### The input

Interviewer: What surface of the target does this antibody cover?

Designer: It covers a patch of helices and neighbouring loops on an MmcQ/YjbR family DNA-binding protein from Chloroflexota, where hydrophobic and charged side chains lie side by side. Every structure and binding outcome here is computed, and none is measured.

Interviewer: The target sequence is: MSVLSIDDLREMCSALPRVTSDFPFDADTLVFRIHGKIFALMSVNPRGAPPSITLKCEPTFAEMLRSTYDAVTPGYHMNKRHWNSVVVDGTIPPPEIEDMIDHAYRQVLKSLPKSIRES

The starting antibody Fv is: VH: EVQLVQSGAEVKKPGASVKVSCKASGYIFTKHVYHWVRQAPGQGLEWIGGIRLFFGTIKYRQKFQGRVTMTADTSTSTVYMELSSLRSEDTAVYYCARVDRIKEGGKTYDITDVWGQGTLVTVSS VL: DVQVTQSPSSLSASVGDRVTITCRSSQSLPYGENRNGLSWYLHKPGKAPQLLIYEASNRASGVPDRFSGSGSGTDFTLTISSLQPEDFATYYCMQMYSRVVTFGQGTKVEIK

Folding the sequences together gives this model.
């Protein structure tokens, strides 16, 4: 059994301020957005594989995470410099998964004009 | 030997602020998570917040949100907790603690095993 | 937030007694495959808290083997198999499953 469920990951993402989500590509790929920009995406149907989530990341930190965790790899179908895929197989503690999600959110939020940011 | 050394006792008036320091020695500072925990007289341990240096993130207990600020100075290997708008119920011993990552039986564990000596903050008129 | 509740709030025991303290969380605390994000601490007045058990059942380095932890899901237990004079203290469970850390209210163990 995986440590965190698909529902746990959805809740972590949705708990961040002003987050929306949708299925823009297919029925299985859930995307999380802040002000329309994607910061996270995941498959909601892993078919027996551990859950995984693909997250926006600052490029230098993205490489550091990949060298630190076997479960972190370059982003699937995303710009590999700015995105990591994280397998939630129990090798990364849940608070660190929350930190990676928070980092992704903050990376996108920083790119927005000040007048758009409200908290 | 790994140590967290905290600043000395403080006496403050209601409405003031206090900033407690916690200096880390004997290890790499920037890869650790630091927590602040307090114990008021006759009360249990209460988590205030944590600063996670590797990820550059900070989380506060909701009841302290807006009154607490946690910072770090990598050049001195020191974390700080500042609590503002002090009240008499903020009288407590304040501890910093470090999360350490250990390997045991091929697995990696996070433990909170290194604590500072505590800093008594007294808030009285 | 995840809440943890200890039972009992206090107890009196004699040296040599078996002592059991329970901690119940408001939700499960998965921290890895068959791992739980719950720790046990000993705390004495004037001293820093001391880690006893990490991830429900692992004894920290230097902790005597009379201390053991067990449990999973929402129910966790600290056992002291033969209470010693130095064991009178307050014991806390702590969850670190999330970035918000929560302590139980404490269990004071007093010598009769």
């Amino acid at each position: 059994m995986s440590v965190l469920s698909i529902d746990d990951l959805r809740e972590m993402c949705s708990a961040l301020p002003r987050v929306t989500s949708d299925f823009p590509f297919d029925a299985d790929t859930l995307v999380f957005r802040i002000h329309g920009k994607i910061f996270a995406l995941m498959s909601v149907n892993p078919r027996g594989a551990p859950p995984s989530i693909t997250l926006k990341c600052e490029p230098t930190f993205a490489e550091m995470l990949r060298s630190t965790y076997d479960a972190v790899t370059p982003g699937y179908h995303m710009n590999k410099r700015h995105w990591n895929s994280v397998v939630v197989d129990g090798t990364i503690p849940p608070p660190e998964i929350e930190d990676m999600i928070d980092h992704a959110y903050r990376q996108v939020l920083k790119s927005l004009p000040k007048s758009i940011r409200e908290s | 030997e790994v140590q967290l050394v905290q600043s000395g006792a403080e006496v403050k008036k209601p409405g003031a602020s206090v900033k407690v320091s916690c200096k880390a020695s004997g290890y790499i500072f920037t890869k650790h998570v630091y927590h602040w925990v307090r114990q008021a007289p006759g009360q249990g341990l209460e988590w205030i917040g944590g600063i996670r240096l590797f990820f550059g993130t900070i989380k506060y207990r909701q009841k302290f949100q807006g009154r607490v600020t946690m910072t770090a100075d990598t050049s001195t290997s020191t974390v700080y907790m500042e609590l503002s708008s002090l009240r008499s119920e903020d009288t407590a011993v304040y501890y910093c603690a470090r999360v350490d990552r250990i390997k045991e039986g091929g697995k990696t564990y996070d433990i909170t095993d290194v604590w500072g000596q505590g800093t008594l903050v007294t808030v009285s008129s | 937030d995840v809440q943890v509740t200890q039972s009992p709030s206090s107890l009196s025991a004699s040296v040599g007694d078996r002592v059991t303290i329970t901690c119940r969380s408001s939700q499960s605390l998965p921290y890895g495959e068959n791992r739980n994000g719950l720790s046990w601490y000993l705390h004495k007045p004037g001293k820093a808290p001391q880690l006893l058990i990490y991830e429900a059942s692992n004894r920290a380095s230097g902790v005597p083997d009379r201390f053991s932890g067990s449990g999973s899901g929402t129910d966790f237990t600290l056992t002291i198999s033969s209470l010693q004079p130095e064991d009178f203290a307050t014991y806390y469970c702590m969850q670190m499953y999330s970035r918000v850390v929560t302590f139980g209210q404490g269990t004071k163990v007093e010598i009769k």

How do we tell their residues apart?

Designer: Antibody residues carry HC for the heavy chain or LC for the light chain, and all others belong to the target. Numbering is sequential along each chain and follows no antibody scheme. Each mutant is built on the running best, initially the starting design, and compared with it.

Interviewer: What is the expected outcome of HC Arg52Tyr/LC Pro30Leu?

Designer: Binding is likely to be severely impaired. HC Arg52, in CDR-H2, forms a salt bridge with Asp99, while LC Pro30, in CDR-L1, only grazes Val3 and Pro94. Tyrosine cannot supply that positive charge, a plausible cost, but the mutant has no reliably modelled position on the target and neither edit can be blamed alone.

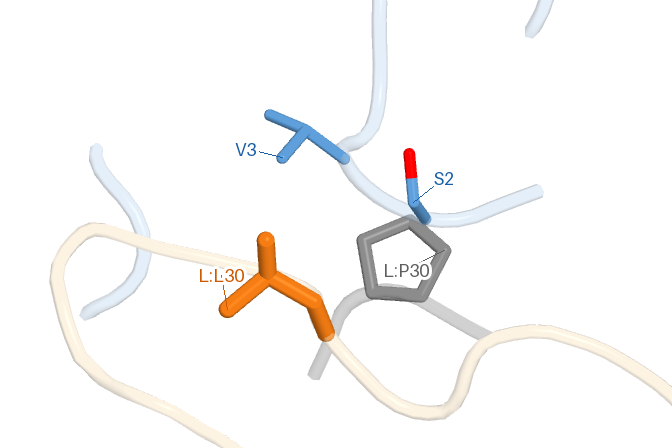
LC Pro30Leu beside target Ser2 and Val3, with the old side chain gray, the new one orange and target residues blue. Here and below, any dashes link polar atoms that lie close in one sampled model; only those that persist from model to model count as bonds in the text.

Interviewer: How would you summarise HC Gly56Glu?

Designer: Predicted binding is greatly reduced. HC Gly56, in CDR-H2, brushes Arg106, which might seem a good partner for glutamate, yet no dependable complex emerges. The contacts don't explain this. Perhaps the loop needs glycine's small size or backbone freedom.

### Task prompt
Copy out, exactly and alone, the lines of the entries above between the ones holding "How do we tell their residues apart?" and "Interviewer: What is", inclusive.

### Expected output
How do we tell their residues apart?

Designer: Antibody residues carry HC for the heavy chain or LC for the light chain, and all others belong to the target. Numbering is sequential along each chain and follows no antibody scheme. Each mutant is built on the running best, initially the starting design, and compared with it.

Interviewer: What is the expected outcome of HC Arg52Tyr/LC Pro30Leu?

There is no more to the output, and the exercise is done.